En la provincia de Fukushima, olas de hasta 15 metros golpearon con violencia la central de energía atómica de Daiichi, paralizaron los sistemas de refrigeración y abrieron, en medio de una enorme confusión, la peor crisis nuclear desde la de Chernóbil.
En los alrededores de la central cerca de 80.000 familias tuvieron que dejar precipitadamente sus casas sin fecha de retorno, mientras se declaró una zona de exclusión en un radio de 20 kilómetros ante los elevados niveles de radiactividad.
El accidente fue catalogado como nivel 7, el más alto de la escala INES del Organismo Internacional de Energía Atómica (OIEA) y desbordó todos los protocolos de seguridad de la planta, que no había considerado realista un escenario como el que tuvo lugar.

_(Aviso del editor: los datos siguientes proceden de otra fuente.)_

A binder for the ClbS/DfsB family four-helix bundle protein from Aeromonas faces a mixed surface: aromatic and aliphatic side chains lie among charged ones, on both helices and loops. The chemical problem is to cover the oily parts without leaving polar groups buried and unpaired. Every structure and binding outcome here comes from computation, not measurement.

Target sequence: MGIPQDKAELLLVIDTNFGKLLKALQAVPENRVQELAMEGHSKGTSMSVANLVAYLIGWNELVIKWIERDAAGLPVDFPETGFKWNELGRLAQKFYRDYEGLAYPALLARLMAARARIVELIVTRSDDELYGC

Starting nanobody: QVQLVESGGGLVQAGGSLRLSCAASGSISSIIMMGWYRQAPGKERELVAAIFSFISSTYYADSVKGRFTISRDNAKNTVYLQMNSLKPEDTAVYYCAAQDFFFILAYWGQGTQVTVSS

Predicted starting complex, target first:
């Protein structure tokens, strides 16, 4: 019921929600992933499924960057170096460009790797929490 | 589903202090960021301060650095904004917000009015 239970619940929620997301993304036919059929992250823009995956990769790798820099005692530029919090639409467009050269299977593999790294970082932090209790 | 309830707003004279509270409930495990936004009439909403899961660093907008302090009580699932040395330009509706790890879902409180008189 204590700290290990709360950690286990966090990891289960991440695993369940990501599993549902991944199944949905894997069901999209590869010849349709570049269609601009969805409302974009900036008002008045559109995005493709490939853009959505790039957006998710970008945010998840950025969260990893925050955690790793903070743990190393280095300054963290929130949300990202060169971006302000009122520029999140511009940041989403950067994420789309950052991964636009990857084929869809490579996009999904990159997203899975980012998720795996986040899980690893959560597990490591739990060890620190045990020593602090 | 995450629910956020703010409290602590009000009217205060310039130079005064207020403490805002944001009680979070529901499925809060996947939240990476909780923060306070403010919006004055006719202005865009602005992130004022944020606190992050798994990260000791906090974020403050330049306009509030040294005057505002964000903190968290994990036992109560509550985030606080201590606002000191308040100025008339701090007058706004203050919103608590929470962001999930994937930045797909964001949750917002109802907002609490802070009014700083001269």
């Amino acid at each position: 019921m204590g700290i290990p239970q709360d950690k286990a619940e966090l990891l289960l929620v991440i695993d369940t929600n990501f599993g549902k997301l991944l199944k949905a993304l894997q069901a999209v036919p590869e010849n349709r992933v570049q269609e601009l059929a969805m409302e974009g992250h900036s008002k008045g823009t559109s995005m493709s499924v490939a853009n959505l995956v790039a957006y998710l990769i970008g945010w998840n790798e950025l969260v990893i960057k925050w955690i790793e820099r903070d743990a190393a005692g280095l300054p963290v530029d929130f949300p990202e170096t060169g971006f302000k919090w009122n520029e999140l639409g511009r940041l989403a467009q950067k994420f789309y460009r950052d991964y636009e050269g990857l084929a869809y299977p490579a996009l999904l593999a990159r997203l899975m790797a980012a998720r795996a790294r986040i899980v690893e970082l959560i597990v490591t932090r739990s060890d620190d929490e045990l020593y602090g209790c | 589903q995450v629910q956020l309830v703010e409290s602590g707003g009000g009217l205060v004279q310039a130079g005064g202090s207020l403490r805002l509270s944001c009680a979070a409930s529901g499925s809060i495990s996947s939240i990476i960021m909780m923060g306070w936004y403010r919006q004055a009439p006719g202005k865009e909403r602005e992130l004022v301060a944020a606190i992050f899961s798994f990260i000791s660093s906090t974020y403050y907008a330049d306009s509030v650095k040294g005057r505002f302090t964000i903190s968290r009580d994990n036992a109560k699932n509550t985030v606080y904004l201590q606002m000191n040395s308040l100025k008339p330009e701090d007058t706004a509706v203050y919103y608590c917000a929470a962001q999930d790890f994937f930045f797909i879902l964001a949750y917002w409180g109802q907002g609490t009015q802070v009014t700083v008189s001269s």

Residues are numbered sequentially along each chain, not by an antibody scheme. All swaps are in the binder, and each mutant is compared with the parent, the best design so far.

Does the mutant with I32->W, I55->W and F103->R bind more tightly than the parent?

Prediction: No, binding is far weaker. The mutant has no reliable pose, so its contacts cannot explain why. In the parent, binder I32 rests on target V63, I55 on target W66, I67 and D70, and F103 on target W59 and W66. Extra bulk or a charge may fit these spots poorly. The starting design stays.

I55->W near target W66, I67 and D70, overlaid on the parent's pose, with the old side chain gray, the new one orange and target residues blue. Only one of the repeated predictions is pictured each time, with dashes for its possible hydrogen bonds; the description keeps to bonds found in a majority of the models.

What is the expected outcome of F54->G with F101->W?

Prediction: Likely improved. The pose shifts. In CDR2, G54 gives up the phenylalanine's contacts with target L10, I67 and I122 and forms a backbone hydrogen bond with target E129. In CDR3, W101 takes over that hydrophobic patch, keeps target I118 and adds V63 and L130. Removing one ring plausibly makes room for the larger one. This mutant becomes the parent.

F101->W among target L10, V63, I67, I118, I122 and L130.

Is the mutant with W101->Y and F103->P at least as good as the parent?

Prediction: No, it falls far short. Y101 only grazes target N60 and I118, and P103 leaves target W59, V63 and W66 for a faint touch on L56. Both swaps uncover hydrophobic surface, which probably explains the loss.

En los meses siguientes miles de operarios, bomberos, militares y personal subcontratado trabajaron en condiciones extremas, hasta que en junio se consiguió instalar un circuito cerrado de refrigeración que, en los meses siguientes, permitió controlar paulatinamente la situación, aunque no resolverla.
El objetivo de lograr la parada fría de los tres maltrechos reactores, con una temperatura estable por debajo de los 100 grados centígrados, se espera esté alcanzado para inicios de 2012, pero las heridas de Fukushima seguirán abiertas mucho más allá, pues se cree que desmantelar la central llevará más de tres décadas.
El temor a la radiactividad dañó seriamente a la industria de la región, pues en verano la detección de elevados niveles de cesio en la carne vacuna llevó a prohibir temporalmente su comercialización, y lo mismo sucedió a finales de año con el arroz de más de 4.000 granjas de Fukushima.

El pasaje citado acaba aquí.